What to do:
The entries are to be given back verbatim; no picture is to be copied.

Records supplied:

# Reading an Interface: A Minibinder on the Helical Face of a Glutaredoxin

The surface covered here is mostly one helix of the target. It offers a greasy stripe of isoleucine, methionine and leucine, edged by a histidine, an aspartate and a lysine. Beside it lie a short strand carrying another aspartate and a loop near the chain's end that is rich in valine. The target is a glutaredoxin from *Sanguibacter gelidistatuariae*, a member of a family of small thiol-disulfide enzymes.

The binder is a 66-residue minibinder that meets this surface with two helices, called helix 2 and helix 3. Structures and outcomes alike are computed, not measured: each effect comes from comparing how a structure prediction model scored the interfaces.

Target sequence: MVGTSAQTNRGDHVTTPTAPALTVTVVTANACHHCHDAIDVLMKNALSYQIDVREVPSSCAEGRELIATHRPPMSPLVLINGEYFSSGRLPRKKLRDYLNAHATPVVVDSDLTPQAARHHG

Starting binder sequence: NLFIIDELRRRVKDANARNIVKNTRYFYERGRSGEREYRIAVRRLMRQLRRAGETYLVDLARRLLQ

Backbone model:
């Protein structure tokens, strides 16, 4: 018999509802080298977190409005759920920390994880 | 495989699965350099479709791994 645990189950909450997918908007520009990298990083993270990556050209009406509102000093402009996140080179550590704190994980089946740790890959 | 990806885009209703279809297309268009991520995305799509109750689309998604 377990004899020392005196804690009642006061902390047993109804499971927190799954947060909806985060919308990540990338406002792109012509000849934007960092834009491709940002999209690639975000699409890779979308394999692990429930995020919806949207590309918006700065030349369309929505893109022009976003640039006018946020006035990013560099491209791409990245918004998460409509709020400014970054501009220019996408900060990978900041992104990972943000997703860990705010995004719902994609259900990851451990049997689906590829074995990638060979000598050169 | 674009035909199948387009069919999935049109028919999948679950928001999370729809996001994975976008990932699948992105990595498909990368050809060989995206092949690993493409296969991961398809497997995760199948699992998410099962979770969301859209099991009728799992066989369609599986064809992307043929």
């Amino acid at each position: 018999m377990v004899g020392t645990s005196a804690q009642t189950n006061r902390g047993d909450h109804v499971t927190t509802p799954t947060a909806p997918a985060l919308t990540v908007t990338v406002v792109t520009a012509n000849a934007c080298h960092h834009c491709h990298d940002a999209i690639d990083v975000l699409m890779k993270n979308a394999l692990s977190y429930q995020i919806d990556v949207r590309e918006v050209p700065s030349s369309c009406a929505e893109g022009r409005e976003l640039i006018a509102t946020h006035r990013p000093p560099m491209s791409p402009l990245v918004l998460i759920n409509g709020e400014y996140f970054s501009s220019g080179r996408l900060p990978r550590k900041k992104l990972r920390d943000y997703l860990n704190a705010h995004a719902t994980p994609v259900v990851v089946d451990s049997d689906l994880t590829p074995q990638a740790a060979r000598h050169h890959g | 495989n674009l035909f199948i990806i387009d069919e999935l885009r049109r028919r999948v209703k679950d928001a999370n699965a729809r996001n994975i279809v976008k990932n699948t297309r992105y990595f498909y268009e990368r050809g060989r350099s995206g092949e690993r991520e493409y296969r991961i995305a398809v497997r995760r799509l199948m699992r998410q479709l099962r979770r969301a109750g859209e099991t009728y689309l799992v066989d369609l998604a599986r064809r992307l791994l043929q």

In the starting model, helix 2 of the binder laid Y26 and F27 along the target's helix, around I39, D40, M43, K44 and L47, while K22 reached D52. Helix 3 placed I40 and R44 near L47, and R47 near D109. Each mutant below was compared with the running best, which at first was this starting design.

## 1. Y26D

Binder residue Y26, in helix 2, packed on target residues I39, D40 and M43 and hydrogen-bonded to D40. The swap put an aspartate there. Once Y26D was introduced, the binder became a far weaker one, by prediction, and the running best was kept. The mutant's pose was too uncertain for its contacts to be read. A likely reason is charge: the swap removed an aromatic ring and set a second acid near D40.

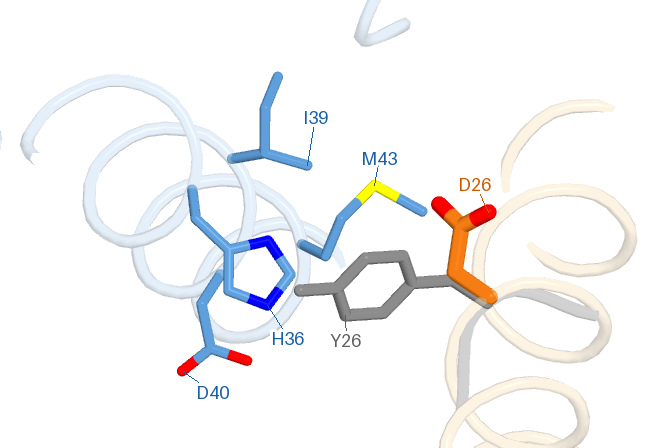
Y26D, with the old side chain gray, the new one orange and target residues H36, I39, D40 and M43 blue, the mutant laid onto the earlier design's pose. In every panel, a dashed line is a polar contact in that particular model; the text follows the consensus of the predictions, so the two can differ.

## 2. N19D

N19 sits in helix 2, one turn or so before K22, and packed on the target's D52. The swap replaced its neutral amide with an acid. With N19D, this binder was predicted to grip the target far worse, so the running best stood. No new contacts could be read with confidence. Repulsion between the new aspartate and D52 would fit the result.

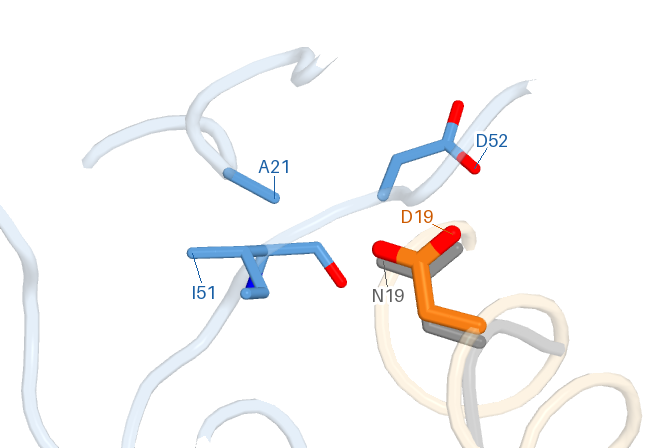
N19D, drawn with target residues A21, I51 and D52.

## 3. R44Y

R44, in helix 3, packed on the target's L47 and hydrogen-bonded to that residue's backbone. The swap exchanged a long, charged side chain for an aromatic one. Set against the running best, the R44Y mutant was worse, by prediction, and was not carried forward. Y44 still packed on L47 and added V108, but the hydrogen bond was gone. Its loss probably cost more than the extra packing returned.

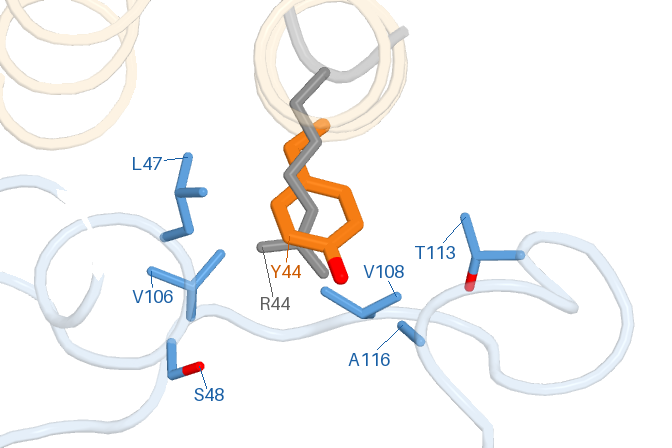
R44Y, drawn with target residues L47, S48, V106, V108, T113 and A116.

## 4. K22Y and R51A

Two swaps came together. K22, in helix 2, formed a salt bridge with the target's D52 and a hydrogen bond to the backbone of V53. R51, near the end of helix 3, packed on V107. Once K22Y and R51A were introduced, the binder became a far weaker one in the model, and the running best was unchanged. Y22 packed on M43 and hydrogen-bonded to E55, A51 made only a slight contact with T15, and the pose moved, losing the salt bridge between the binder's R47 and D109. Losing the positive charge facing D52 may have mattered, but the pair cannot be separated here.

Your response:
# Reading an Interface: A Minibinder on the Helical Face of a Glutaredoxin

The surface covered here is mostly one helix of the target. It offers a greasy stripe of isoleucine, methionine and leucine, edged by a histidine, an aspartate and a lysine. Beside it lie a short strand carrying another aspartate and a loop near the chain's end that is rich in valine. The target is a glutaredoxin from *Sanguibacter gelidistatuariae*, a member of a family of small thiol-disulfide enzymes.

The binder is a 66-residue minibinder that meets this surface with two helices, called helix 2 and helix 3. Structures and outcomes alike are computed, not measured: each effect comes from comparing how a structure prediction model scored the interfaces.

Target sequence: MVGTSAQTNRGDHVTTPTAPALTVTVVTANACHHCHDAIDVLMKNALSYQIDVREVPSSCAEGRELIATHRPPMSPLVLINGEYFSSGRLPRKKLRDYLNAHATPVVVDSDLTPQAARHHG

Starting binder sequence: NLFIIDELRRRVKDANARNIVKNTRYFYERGRSGEREYRIAVRRLMRQLRRAGETYLVDLARRLLQ

Backbone model:
């Protein structure tokens, strides 16, 4: 018999509802080298977190409005759920920390994880 | 495989699965350099479709791994 645990189950909450997918908007520009990298990083993270990556050209009406509102000093402009996140080179550590704190994980089946740790890959 | 990806885009209703279809297309268009991520995305799509109750689309998604 377990004899020392005196804690009642006061902390047993109804499971927190799954947060909806985060919308990540990338406002792109012509000849934007960092834009491709940002999209690639975000699409890779979308394999692990429930995020919806949207590309918006700065030349369309929505893109022009976003640039006018946020006035990013560099491209791409990245918004998460409509709020400014970054501009220019996408900060990978900041992104990972943000997703860990705010995004719902994609259900990851451990049997689906590829074995990638060979000598050169 | 674009035909199948387009069919999935049109028919999948679950928001999370729809996001994975976008990932699948992105990595498909990368050809060989995206092949690993493409296969991961398809497997995760199948699992998410099962979770969301859209099991009728799992066989369609599986064809992307043929």
């Amino acid at each position: 018999m377990v004899g020392t645990s005196a804690q009642t189950n006061r902390g047993d909450h109804v499971t927190t509802p799954t947060a909806p997918a985060l919308t990540v908007t990338v406002v792109t520009a012509n000849a934007c080298h960092h834009c491709h990298d940002a999209i690639d990083v975000l699409m890779k993270n979308a394999l692990s977190y429930q995020i919806d990556v949207r590309e918006v050209p700065s030349s369309c009406a929505e893109g022009r409005e976003l640039i006018a509102t946020h006035r990013p000093p560099m491209s791409p402009l990245v918004l998460i759920n409509g709020e400014y996140f970054s501009s220019g080179r996408l900060p990978r550590k900041k992104l990972r920390d943000y997703l860990n704190a705010h995004a719902t994980p994609v259900v990851v089946d451990s049997d689906l994880t590829p074995q990638a740790a060979r000598h050169h890959g | 495989n674009l035909f199948i990806i387009d069919e999935l885009r049109r028919r999948v209703k679950d928001a999370n699965a729809r996001n994975i279809v976008k990932n699948t297309r992105y990595f498909y268009e990368r050809g060989r350099s995206g092949e690993r991520e493409y296969r991961i995305a398809v497997r995760r799509l199948m699992r998410q479709l099962r979770r969301a109750g859209e099991t009728y689309l799992v066989d369609l998604a599986r064809r992307l791994l043929q």

In the starting model, helix 2 of the binder laid Y26 and F27 along the target's helix, around I39, D40, M43, K44 and L47, while K22 reached D52. Helix 3 placed I40 and R44 near L47, and R47 near D109. Each mutant below was compared with the running best, which at first was this starting design.

## 1. Y26D

Binder residue Y26, in helix 2, packed on target residues I39, D40 and M43 and hydrogen-bonded to D40. The swap put an aspartate there. Once Y26D was introduced, the binder became a far weaker one, by prediction, and the running best was kept. The mutant's pose was too uncertain for its contacts to be read. A likely reason is charge: the swap removed an aromatic ring and set a second acid near D40.

Y26D, with the old side chain gray, the new one orange and target residues H36, I39, D40 and M43 blue, the mutant laid onto the earlier design's pose. In every panel, a dashed line is a polar contact in that particular model; the text follows the consensus of the predictions, so the two can differ.

## 2. N19D

N19 sits in helix 2, one turn or so before K22, and packed on the target's D52. The swap replaced its neutral amide with an acid. With N19D, this binder was predicted to grip the target far worse, so the running best stood. No new contacts could be read with confidence. Repulsion between the new aspartate and D52 would fit the result.

N19D, drawn with target residues A21, I51 and D52.

## 3. R44Y

R44, in helix 3, packed on the target's L47 and hydrogen-bonded to that residue's backbone. The swap exchanged a long, charged side chain for an aromatic one. Set against the running best, the R44Y mutant was worse, by prediction, and was not carried forward. Y44 still packed on L47 and added V108, but the hydrogen bond was gone. Its loss probably cost more than the extra packing returned.

R44Y, drawn with target residues L47, S48, V106, V108, T113 and A116.

## 4. K22Y and R51A

Two swaps came together. K22, in helix 2, formed a salt bridge with the target's D52 and a hydrogen bond to the backbone of V53. R51, near the end of helix 3, packed on V107. Once K22Y and R51A were introduced, the binder became a far weaker one in the model, and the running best was unchanged. Y22 packed on M43 and hydrogen-bonded to E55, A51 made only a slight contact with T15, and the pose moved, losing the salt bridge between the binder's R47 and D109. Losing the positive charge facing D52 may have mattered, but the pair cannot be separated here.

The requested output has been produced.